24. Finally, what about unconventional natural gas resources? USGS2012 team has made it clear that such resources cannot be inferred from any of their conventional resource estimates, but has indicated that they are being assessed as part of a separate study. According to Thomas Ahlbrandt, who led USGS2000 and was its MENA coordinator, the previous assessment included the Qalibah formation, which consists of Qusaiba and Sharawra, both largely unconventional (shale). Accordingly, unconventional natural gas resources can be truly significant. Thomas considers that MENA, which has been very successful in conventional gas, “wins in terms of unconventional plays as well, largely due to the richness of [its] source rocks.” The reason, he explains, is that “U.S source rocks are modest compared to the Silurian, Jurassic, Cretaceous and Tertiary source rocks in the region.” Indeed, “the Silurian is a huge unconventional Basin Center Gas Accumulations (BCGA) target in Algeria, Libya, Saudi Arabia, Iraq and Jordan.” That Iran and Saudi Arabia emerge in our assessment as the largest prospect for undiscovered resources and volume growth of conventional natural gas can be strengthened by the prospect for unconventional as well. In Thomas’ view, “South Pars and North Field are actually the conventional leg of a huge unconventional gas accumulation.” However, as enthusiastic as he is, he concludes with a word of caution: “Unconventional resources are expensive to develop and require pretty sophisticated geoscientists and supporting technology (fracturing equipment, adequate horsepower and rig capacity) all of which take time to build and deploy.”
10
Conclusions
25. This commentary has drawn on the latest BP’s Statistical Review of World Energy and USGS’s World Petroleum Resources Assessment to provide an updated empirical analysis of MENA conventional natural gas endowment.

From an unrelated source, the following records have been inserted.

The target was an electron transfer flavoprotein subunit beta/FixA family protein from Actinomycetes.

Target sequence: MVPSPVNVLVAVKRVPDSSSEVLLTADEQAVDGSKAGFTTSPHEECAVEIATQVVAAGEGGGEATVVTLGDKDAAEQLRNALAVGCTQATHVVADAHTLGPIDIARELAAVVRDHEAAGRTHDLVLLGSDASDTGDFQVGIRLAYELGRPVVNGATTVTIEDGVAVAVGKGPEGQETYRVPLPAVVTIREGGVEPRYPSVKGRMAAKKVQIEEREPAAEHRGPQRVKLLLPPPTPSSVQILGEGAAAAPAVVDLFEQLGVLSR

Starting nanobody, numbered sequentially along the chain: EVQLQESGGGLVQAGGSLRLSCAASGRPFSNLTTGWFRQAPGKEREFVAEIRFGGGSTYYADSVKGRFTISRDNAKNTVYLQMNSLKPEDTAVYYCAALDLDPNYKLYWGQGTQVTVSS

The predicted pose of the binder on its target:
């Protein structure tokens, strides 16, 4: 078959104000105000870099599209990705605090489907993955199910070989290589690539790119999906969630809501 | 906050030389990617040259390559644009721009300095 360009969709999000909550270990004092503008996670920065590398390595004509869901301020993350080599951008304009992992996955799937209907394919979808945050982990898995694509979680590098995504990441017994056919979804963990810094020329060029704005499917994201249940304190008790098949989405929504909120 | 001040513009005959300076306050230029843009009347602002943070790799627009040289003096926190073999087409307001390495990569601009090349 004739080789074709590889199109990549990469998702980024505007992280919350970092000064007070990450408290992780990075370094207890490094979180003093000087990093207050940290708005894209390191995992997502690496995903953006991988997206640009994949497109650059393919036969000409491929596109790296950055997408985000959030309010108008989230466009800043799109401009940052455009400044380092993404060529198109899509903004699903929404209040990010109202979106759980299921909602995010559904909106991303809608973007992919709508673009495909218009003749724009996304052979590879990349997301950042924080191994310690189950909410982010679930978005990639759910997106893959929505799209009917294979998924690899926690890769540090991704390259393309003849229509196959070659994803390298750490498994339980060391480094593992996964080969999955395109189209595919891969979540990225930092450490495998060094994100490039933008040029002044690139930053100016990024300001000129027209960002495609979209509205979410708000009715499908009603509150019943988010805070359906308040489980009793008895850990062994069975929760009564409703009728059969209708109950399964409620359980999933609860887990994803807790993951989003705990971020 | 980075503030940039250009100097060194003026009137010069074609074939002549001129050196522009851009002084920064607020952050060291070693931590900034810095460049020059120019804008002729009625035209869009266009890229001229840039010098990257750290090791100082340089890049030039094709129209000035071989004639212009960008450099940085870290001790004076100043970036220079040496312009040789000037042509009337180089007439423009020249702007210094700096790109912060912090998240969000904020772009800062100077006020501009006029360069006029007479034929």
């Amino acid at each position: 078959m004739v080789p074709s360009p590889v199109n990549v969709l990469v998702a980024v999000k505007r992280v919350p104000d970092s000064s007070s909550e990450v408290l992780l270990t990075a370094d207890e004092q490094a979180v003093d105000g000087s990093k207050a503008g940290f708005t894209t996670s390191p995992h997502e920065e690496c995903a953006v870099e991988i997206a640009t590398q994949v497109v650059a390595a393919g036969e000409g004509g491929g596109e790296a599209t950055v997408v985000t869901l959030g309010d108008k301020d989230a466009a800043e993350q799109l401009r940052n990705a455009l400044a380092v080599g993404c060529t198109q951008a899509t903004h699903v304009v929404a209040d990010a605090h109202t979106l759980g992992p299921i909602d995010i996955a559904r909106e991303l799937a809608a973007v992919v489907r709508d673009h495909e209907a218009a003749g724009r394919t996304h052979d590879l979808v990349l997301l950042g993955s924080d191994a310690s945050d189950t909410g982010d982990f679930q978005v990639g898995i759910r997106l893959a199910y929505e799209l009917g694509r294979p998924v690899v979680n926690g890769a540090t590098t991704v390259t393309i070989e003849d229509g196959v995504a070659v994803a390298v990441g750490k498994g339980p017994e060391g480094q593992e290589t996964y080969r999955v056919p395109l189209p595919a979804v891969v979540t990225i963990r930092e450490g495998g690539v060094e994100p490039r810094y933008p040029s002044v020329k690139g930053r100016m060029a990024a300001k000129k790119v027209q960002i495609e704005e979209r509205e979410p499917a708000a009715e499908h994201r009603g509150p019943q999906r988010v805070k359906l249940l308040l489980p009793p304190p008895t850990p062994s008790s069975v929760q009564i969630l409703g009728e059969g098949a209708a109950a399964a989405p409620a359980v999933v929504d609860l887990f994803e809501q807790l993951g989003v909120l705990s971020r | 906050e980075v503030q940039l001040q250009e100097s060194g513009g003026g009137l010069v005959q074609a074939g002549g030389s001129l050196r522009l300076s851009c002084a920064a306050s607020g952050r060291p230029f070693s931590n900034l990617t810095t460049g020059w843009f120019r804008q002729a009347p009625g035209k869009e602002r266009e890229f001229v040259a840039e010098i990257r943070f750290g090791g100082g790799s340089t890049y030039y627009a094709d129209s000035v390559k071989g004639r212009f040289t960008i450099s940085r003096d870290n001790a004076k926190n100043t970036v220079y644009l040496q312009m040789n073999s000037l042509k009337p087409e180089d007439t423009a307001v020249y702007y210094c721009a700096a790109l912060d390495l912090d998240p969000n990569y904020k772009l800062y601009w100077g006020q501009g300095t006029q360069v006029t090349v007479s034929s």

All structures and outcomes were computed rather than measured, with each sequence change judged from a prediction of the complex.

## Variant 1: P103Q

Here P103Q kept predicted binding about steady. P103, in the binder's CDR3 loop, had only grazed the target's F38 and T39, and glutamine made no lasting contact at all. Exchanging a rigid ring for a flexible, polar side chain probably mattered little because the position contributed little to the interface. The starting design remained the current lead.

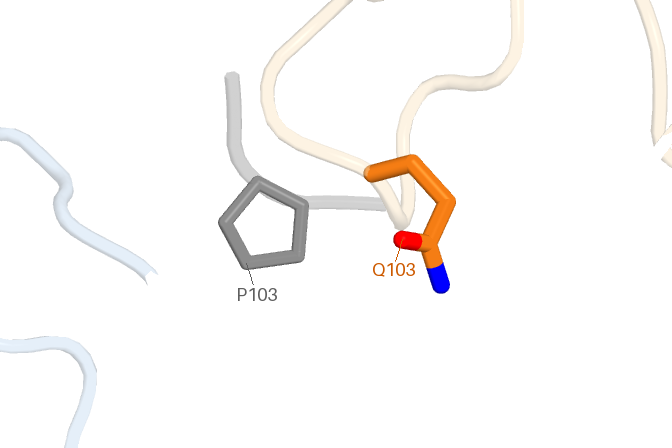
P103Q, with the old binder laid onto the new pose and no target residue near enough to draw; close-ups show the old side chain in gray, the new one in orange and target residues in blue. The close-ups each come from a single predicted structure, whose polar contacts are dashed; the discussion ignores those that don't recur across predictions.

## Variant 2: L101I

26. Our findings confirm and extend our previous results showing that on aggregate MENA proved reserves are substantial and their combined dynamic life is a little beyond the traditional 30‐year strategic planning horizon for E&D. However, reserve depletion in more than half our large sample of countries has critically neared ‐ if not already reached ‐ the point that warrants drastic actions to curb demand and support a supply response. The opportunities for the latter will be driven by a vast potential for reserve expansion. On a country‐by‐country basis the potential appears to be the greatest in Iran, Saudi Arabia and Qatar, followed by Iraq, the UAE and Algeria. Prospects also seem favorable in Egypt, Oman and Libya. As the opportunities available will be increased by unconventional gas, they will entail significant challenges. Confronting the region’s natural gas paradox ‐ a paradox of scarcity amidst plenty – requires both a demand and supply response. As far as the supply side is concerned, MENA policy makers need to rethink critically their E&D policies and the corresponding economic incentives.
10 Email correspondence with the author dated 9 December 2010 and 28 November 2012. For further insight see Ahlbrandt, Thomas S. (2010), “The Petroleum Endowments of the Total Petroleum Systems in the Middle East and North Africa Tethys”, The American Association of Petroleum Geologists Convention, New Orleans 11‐14 April.